Na opiekę naprzemienna nie masz co liczyć bo to musi być obopólna zgoda. Takie prawo.
Nie mniej złudzeń, że twoja żona wykorzysta córkę albo córki jako narzędzie w załatwianiu własnych porachunków z tobą. Takie matki inaczej rozumieją dobra dziecka. One odnoszą dobro dziecka zawsze przez swoje powiązanie go ze swoim dobrem.
Jestem ojcem, syn 6 lat. 13 lat małżeństwa. Bywało tak, że policję wzywałem
bo nie mogłem poradzić sobie z żoną. Wiem co piszę.
Powodzenia.
Jakie to prawdziwe, a zarazem smutne.
Czytając mam łzy w oczach, bo to tak, jakbym czytała o sytuacji panującej przez
wiele lat w mojej rodzinie.
Przeszłam przez wiele ścieżek /MOPS, sąd, policja/ w celu poprawienia sytuacji
mojej małej wnuczki, ale wszędzie napotykałam na opór i podejrzenia, że matka
ma rację.
Sprawę w sądzie wycofałam, bo córka zaszła w ciążę i nie chciałam jej
zaszkodzić. Uprzedziłam, że jeśli nie zacznie przy drugim dziecku, matkować pierwszemu, to do sprawy wrócę.

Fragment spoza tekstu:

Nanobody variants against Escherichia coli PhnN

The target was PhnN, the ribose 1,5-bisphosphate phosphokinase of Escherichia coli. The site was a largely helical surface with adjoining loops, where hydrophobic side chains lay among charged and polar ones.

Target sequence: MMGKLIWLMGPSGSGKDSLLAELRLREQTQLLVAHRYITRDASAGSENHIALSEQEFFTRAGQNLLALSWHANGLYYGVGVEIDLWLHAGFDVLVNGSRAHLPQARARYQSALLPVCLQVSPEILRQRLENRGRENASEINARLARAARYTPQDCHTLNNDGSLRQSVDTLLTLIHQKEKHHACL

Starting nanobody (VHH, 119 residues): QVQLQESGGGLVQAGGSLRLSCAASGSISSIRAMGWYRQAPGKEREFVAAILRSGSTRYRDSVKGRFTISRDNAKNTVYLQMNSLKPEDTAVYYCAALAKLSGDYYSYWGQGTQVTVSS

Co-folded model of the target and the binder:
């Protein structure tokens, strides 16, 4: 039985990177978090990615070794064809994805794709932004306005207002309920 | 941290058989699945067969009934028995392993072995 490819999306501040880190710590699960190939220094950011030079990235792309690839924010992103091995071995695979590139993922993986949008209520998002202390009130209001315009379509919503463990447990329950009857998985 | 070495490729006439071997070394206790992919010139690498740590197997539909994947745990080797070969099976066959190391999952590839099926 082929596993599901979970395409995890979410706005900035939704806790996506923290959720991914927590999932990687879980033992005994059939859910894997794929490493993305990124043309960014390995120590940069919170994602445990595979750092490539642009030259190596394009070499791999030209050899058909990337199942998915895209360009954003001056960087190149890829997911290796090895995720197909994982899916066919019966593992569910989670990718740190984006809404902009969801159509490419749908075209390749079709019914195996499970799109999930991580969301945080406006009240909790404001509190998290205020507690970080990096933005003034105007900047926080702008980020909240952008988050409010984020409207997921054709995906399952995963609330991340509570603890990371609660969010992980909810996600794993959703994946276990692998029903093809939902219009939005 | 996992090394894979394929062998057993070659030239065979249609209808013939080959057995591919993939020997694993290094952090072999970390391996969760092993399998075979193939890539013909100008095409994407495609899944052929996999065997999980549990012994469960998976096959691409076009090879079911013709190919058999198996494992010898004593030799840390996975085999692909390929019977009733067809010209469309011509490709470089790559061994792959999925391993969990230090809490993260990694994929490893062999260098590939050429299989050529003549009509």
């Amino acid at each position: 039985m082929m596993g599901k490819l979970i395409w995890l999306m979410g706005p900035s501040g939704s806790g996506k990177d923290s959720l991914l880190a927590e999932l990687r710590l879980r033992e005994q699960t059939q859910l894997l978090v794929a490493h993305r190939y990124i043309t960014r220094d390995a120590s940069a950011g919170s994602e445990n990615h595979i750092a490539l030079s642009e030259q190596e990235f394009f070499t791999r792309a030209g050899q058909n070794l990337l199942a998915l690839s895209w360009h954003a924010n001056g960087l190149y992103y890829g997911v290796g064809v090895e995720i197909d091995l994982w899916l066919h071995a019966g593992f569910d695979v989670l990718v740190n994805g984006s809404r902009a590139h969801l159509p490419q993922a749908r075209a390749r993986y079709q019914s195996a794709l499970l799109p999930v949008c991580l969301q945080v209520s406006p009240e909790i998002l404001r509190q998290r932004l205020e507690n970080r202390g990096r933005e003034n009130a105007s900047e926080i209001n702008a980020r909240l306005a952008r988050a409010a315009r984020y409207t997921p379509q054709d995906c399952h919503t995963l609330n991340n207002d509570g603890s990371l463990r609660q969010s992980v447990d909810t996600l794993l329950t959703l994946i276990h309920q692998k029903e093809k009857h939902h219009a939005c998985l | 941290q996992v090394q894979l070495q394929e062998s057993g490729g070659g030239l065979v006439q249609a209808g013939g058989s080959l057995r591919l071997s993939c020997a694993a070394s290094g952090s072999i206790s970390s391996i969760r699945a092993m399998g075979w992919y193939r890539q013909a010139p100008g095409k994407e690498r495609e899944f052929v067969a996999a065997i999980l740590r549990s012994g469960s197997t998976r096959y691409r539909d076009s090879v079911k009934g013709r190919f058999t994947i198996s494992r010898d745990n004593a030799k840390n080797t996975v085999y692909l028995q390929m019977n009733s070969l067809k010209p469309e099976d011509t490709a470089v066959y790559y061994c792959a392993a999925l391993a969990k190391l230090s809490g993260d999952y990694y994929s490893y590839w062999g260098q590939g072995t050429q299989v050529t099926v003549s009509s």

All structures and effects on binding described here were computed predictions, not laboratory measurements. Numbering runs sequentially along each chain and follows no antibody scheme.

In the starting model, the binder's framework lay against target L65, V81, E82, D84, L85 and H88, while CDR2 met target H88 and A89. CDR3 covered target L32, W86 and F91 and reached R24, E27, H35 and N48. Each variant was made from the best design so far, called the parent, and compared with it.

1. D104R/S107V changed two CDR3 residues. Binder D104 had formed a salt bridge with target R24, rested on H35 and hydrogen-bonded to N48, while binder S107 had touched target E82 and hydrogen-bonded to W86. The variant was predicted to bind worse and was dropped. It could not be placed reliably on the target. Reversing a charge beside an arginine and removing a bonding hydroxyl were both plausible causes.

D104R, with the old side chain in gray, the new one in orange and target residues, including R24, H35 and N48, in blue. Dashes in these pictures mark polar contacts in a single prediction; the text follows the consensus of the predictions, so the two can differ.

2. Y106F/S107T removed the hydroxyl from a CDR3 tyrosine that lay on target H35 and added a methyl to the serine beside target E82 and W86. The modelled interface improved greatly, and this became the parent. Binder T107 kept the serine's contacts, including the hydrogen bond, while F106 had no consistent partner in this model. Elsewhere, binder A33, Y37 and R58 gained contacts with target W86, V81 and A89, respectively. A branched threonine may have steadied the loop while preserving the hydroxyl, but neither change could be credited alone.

Nie wróciłam, nie miałam siły walczyć z wiatrakami.
Zaczęłam podróżować, pracowałam społecznie, robiłam wszystko, żeby nie
przebywać w tym domu.
Rezultat tego jest taki, że dzieci /mocno wyrośnięte/ są aspołeczne, stosują
na razie słowną przemoc i tylko patrzę czy nie dostane czymś w głowę.
Młoda niereformowalna, żyje swoim życiem, bo dorosła, Młody przechodzi okres
buntu, który zbyt długo trwa, wiec zmusiłam go do terapii.
Rodzeństwo niezbyt się lubi i mają do siebie wzajemne urazy z przeszłości.
A to nielubienie i urazy, to właśnie efekt niesprawiedliwego ich traktowania w dzieciństwie. Córka nienawidziła Młodej, uwielbiając Młodego.
Młoda przez lat 6 nie była przy matki grobie i nigdy nie zapaliła na nim lampki.
Młody też zaczyna się migać.
Co bym jednak mogła powiedzieć autorowi wątku?
To, że dostrzega w swojej rodzinie taki właśnie problem tj. niesprawiedliwego traktowania dzieci, to świadczy o tym, ze jest wrażliwym człowiekiem.
I jeśli ma siłę mimo wszystko walczyć, to niech nie ustaje, bo kiedyś dzieci
ocenią to wszystko.
Może udać się do Centrum Pomocy Rodzinie. Działają w każdym mieście.
Mają swoich psychologów, którzy przeprowadzą autora przez ścieżki sądowe,
badania psychologiczne, otoczą opieką całą rodzinę. Cos zaproponują.
Także tworzą swoje wewnętrzne grupy terapeutyczne.
Oceniam sytuacje przez pryzmat tego jaka jest teraz sytacja, a nie jakie były przyczyny jej powstania. Ewidentnie matka karze dziecko za to, że woli ojca. I to jest złe.
Skąd wiesz co jest dobre, a co złe w odniesieniu do tej konkretnej sytuacji?